Exploring the Antimicrobial and Antiviral Properties of Cryptic Peptides from Human Fibrinogen

Fibrinogen (FIB), a key component of the coagulation cascade, is traditionally recognized for its role in hemostasis and tissue repair. However, due to its high plasma abundance and susceptibility to proteolytic cleavage during inflammation, it may also represent a previously unrecognized source of bioactive peptides. This study presents, for the first time, a comprehensive analysis of the antimicrobial, anti-inflammatory, and antiviral properties of six cationic antimicrobial peptides (AMPs) deriving from the C-terminal extremities of the three subunits of human fibrinogen (FIBα, FIBβ, and FIBγ), identified using a scoring function developed by our group. Antibacterial assays against Gram-positive and Gram-negative pathogens revealed different antimicrobial activity profile depending on their parent protein. Selected peptides displayed additive or synergistic effects when combined with conventional antibiotics or the thrombin-derived peptide (P)GKY20, highlighting their potential for combination therapies.
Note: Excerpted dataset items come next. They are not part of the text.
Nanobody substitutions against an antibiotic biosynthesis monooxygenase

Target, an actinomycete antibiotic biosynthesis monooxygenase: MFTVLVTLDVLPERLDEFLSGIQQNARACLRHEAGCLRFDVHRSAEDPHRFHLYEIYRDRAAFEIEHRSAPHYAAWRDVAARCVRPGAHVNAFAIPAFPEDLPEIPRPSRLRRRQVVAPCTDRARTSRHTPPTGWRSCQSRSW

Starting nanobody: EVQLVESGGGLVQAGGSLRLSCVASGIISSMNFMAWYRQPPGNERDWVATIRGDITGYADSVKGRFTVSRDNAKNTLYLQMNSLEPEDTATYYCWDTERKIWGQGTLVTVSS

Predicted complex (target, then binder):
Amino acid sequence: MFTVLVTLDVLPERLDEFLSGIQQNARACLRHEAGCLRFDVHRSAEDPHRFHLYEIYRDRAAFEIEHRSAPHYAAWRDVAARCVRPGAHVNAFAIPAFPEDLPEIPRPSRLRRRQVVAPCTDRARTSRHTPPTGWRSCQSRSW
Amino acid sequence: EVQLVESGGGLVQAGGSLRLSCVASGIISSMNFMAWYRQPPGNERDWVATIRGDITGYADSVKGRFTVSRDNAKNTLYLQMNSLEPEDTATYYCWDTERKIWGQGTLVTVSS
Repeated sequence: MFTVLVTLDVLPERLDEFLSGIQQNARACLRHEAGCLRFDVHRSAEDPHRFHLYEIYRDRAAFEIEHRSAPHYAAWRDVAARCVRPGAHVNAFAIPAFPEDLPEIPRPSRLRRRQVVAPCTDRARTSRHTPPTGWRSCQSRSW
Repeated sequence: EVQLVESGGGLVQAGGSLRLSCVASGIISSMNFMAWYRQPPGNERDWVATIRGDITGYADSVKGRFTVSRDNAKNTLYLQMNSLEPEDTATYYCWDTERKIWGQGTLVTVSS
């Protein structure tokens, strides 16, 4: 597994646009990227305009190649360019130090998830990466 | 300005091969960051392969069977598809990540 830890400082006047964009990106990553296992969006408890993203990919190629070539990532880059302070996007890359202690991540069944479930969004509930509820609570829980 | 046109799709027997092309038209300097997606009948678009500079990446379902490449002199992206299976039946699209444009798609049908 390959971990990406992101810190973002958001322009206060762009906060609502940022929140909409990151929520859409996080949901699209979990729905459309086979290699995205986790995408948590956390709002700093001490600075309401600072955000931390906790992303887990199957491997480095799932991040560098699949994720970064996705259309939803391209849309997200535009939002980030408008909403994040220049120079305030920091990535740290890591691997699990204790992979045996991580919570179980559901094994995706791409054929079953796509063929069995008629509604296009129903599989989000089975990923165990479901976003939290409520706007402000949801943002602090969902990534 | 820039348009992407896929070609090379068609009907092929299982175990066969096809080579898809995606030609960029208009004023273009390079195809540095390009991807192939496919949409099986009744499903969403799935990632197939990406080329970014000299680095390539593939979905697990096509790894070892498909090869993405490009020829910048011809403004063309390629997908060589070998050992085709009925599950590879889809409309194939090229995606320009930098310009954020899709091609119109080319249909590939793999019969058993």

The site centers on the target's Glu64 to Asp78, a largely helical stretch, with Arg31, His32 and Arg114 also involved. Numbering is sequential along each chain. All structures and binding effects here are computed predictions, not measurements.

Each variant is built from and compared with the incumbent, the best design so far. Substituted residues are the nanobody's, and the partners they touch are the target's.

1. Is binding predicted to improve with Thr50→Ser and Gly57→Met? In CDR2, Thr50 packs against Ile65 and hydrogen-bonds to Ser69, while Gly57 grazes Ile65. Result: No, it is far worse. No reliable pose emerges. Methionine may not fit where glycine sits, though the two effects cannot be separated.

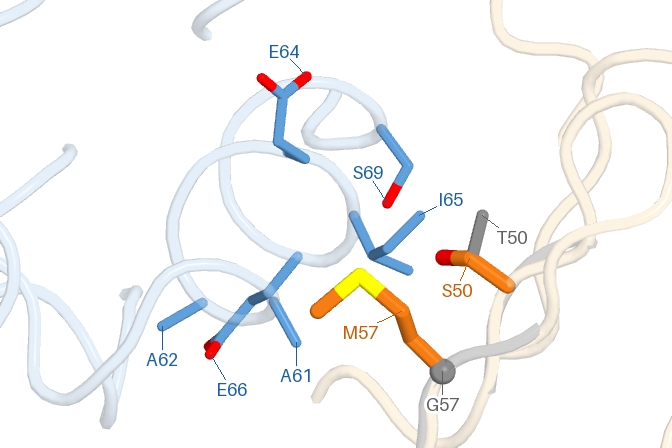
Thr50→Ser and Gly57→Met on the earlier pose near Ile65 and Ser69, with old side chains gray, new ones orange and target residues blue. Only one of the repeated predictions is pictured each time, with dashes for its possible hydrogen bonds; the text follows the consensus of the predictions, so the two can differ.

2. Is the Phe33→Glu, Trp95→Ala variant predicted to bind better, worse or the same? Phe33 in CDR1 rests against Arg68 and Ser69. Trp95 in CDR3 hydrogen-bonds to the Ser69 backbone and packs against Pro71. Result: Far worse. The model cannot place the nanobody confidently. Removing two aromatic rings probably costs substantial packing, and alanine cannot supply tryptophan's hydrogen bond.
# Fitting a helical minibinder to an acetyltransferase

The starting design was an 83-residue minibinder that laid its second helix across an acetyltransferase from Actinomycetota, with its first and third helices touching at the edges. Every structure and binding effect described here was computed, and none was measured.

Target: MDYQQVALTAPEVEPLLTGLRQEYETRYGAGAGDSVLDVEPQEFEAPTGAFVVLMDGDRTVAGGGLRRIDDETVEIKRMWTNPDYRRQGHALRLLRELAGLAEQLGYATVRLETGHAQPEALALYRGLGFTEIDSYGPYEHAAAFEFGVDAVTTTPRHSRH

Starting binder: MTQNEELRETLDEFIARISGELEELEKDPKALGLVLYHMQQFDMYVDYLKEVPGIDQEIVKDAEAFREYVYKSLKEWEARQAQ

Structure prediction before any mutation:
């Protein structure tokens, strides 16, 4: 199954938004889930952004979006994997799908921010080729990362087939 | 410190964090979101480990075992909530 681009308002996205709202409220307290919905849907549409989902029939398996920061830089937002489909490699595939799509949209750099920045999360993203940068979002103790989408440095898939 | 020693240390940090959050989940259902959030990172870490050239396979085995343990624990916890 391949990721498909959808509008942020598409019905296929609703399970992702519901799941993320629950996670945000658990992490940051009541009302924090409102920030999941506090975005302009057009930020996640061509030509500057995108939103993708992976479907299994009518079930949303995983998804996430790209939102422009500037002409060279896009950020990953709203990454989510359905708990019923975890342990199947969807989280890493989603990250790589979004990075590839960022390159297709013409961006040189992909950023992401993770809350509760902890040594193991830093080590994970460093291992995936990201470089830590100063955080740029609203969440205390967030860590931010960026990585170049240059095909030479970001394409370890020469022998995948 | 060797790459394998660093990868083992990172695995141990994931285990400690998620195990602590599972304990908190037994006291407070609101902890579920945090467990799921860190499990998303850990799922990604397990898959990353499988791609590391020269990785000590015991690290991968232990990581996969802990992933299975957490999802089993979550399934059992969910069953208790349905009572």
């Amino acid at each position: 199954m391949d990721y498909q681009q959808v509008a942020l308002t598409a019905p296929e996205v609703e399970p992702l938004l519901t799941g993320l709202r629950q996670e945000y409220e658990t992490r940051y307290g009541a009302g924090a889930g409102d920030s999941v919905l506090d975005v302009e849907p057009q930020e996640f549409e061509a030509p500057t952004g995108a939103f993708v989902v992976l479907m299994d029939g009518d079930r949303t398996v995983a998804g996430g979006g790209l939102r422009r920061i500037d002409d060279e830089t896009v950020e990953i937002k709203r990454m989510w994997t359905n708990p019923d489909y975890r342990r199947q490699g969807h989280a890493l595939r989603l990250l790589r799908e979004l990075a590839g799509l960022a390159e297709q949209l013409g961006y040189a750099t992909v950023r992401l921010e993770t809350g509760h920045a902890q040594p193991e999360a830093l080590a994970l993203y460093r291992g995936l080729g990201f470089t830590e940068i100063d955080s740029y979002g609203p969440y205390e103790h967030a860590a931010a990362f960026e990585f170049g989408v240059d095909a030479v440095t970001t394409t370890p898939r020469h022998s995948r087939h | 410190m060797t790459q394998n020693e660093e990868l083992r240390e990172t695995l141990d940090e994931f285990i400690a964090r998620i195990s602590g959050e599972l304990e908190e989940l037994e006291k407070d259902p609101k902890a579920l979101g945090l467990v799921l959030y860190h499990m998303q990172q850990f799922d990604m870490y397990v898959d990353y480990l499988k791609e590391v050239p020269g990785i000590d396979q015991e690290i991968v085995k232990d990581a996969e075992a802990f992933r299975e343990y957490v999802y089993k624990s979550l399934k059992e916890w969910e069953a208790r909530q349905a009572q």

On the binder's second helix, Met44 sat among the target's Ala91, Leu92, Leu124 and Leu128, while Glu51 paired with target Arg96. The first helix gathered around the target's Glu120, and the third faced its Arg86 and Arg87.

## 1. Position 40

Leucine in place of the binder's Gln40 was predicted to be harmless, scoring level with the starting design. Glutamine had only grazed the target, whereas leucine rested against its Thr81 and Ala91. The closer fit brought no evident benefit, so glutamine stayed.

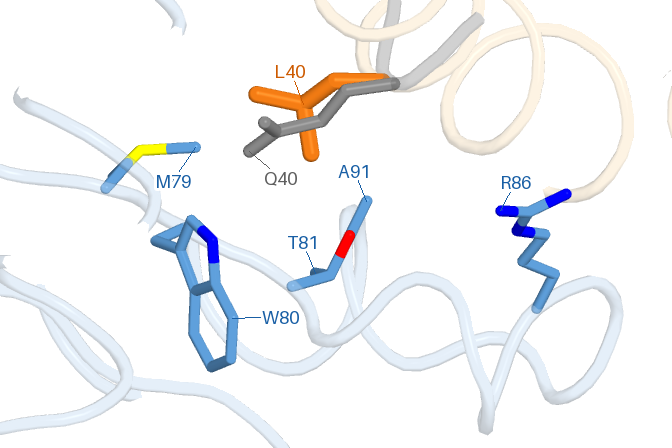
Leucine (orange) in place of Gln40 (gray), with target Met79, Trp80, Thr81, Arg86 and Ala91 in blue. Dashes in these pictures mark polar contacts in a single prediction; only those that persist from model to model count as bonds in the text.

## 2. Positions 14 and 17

Hemolytic assay confirmed the biocompatibility of fibrinogen-derived cryptic peptides with erythrocytes. Furthermore, the peptides significantly reduced LPS-induced nitric oxide release in murine macrophages Raw 264.7 cells, indicating anti-inflammatory activity. Notably, antiviral activity was observed against enveloped viruses (HCoV-229E and HSV-1) under various treatment conditions, while no activity was detected against the non-enveloped virus CVB3. Overall, these findings reveal human fibrinogen as a source of multifunctional cryptic peptides with broad-spectrum antimicrobial, antiviral, and immunomodulatory activities, supporting their potential as part of the innate immune system.